→ **WHAT IS NEEDED**
Where does the string "positive" appear in the listing below? Copy every line where it does.
------------------------
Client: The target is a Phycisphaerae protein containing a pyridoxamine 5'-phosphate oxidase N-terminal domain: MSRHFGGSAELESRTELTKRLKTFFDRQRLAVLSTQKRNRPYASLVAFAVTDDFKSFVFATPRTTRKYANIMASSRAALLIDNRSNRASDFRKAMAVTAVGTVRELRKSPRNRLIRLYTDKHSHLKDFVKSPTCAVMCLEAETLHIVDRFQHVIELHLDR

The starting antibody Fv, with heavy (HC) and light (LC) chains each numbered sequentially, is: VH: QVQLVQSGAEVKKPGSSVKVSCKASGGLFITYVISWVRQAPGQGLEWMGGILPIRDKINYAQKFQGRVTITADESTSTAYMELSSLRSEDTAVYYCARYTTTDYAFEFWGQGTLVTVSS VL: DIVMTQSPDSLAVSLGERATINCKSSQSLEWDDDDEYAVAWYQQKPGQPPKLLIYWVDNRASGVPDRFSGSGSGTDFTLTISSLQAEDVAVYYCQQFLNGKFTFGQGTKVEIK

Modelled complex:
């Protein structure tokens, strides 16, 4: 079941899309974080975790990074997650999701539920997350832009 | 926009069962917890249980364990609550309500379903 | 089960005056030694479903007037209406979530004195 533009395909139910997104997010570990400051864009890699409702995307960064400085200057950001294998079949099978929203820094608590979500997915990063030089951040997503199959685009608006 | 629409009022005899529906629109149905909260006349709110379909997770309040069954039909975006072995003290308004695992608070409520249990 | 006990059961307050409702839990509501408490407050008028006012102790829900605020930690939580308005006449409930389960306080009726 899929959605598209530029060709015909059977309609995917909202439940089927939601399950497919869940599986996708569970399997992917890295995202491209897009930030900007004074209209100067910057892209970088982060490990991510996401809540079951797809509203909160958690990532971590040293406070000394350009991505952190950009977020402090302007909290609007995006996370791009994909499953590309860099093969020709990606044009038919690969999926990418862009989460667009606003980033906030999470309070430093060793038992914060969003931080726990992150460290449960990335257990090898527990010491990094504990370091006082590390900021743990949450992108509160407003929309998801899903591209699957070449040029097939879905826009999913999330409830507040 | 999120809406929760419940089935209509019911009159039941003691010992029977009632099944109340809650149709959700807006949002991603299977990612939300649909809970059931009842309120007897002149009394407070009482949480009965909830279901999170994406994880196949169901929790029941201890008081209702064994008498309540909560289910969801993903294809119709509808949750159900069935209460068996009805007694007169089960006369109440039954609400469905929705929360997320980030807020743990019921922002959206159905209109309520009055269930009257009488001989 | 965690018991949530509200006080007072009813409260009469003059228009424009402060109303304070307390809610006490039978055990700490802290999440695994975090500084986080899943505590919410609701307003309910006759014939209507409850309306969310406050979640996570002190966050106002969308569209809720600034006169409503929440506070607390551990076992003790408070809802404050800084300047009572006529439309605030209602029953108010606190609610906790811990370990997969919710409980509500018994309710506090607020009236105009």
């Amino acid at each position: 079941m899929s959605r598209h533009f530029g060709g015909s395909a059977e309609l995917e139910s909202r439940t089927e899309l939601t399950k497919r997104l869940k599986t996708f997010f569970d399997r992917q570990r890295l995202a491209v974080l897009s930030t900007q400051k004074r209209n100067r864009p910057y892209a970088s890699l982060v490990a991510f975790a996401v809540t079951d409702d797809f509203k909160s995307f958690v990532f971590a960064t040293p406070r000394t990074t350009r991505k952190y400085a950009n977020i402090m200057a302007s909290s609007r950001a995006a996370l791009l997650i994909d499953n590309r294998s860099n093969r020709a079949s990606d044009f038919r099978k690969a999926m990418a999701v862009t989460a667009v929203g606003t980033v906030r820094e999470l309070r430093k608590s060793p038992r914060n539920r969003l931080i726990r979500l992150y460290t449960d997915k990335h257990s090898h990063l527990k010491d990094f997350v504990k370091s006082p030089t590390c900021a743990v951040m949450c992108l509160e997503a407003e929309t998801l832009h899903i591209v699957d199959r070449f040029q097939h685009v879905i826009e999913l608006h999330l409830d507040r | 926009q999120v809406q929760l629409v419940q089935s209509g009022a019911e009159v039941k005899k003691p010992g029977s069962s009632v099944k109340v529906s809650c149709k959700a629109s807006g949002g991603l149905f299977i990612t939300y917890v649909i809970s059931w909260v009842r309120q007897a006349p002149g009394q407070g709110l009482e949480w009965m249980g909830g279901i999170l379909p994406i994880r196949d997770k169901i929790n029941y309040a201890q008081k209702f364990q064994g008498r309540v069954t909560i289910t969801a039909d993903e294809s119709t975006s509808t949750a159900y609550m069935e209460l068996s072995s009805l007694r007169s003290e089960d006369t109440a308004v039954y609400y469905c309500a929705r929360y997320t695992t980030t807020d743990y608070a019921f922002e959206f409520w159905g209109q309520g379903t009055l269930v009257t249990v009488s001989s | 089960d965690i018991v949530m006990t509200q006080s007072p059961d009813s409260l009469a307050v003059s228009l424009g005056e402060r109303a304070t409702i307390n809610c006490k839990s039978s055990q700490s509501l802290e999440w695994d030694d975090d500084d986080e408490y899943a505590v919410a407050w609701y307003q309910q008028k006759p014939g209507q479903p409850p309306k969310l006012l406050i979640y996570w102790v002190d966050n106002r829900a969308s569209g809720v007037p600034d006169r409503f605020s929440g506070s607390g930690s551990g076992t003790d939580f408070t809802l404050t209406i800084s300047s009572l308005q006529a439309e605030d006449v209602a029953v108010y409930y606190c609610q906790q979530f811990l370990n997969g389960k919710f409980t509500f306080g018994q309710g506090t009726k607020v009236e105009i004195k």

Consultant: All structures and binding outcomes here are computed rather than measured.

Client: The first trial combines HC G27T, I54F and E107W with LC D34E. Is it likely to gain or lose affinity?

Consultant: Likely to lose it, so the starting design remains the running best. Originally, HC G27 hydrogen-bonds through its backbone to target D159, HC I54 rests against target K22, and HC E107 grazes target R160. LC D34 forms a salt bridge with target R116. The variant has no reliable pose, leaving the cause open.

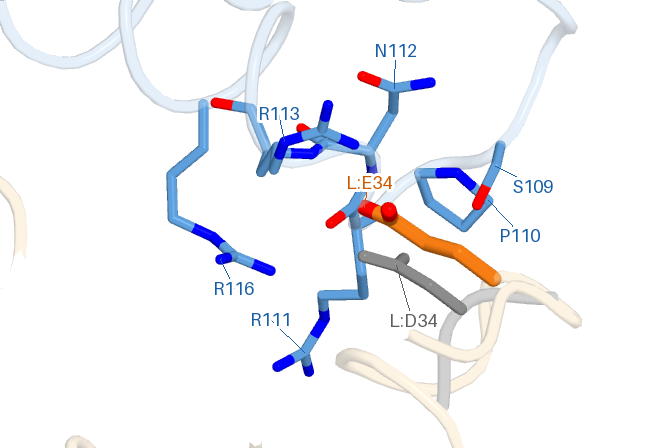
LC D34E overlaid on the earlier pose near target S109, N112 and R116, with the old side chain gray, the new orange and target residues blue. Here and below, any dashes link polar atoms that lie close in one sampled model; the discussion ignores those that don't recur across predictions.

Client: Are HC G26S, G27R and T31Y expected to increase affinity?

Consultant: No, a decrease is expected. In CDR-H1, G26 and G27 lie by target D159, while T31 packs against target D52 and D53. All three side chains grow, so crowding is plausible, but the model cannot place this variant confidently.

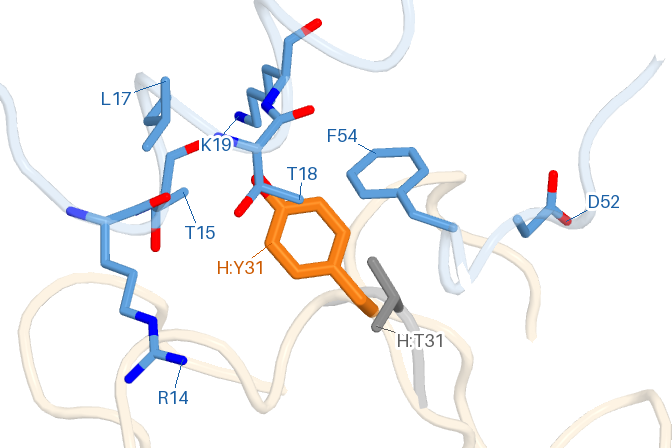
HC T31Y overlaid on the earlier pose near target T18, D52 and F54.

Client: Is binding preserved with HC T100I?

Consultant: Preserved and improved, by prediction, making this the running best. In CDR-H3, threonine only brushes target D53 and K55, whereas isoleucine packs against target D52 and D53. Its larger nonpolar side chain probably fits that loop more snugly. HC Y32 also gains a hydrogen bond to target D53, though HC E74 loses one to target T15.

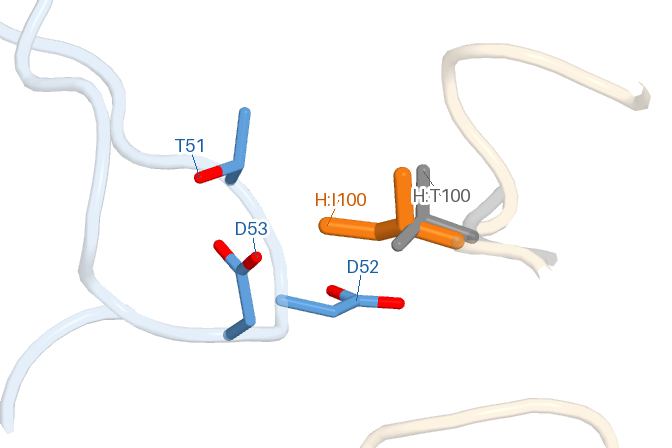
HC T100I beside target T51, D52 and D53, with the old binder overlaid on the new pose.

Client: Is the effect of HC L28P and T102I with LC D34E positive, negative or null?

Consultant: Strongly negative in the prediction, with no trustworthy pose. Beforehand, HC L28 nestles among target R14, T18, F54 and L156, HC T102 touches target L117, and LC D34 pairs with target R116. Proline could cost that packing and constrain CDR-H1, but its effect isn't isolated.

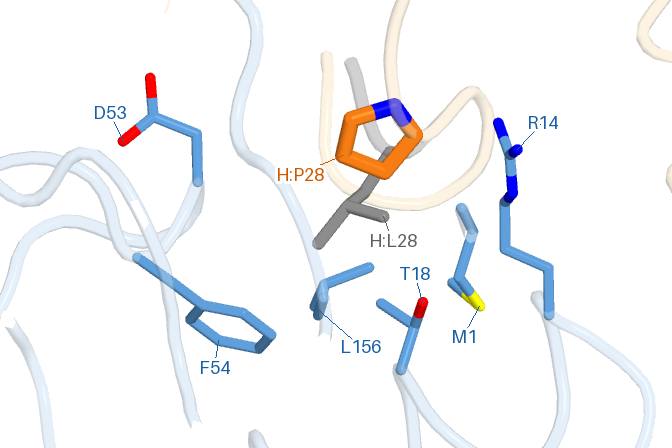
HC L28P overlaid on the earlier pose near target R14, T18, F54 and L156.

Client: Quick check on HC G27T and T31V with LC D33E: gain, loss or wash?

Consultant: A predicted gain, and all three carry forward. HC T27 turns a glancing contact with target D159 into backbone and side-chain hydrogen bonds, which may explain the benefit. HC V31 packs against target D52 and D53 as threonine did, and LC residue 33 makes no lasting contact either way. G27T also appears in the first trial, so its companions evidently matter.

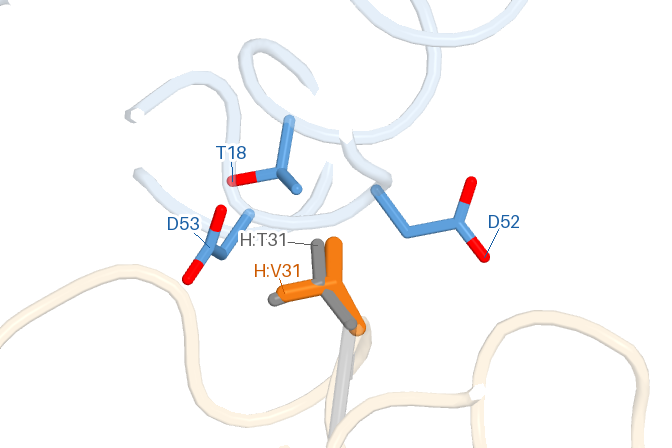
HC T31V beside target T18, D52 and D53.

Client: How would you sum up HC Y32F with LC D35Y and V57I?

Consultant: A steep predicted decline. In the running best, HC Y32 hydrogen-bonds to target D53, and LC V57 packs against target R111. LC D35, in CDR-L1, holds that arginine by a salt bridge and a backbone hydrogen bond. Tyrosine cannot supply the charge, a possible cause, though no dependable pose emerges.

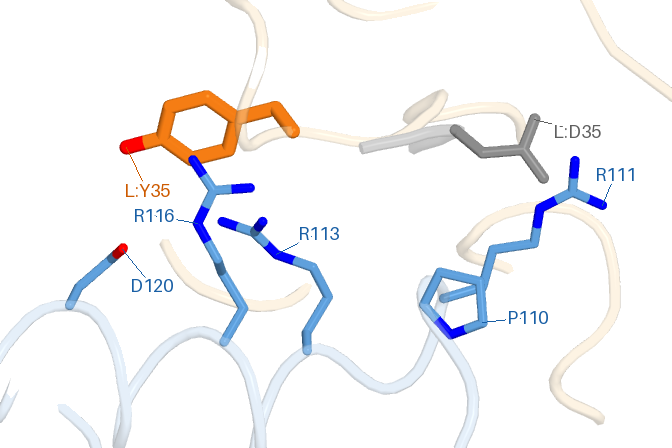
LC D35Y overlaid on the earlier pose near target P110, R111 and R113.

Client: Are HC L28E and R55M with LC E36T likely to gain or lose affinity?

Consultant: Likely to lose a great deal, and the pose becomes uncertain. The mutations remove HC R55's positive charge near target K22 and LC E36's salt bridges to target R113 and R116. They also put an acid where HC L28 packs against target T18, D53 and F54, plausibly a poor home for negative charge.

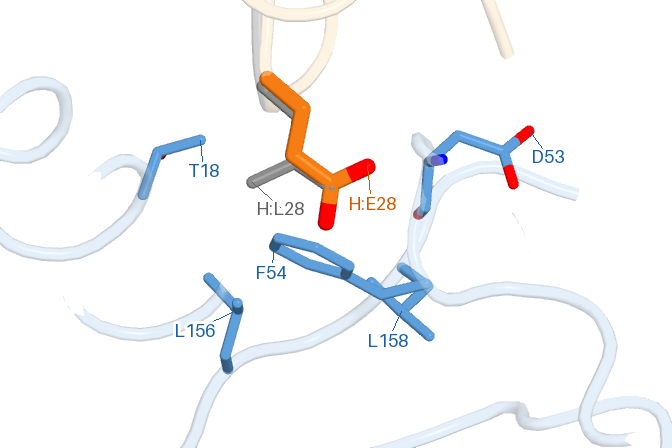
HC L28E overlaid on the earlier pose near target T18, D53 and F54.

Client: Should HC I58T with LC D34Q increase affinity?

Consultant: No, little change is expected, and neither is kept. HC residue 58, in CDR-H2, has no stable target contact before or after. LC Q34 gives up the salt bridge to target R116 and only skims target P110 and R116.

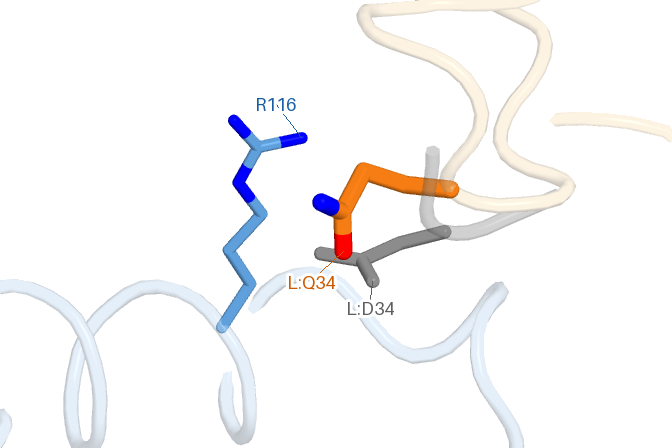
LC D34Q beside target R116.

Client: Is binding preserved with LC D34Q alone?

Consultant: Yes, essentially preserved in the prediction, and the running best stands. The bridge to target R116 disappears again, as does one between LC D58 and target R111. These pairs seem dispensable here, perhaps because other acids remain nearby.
------------------------
→ **RESPONSE BELOW**
Client: Is the effect of HC L28P and T102I with LC D34E positive, negative or null?
Consultant: Likely to lose a great deal, and the pose becomes uncertain. The mutations remove HC R55's positive charge near target K22 and LC E36's salt bridges to target R113 and R116. They also put an acid where HC L28 packs against target T18, D53 and F54, plausibly a poor home for negative charge.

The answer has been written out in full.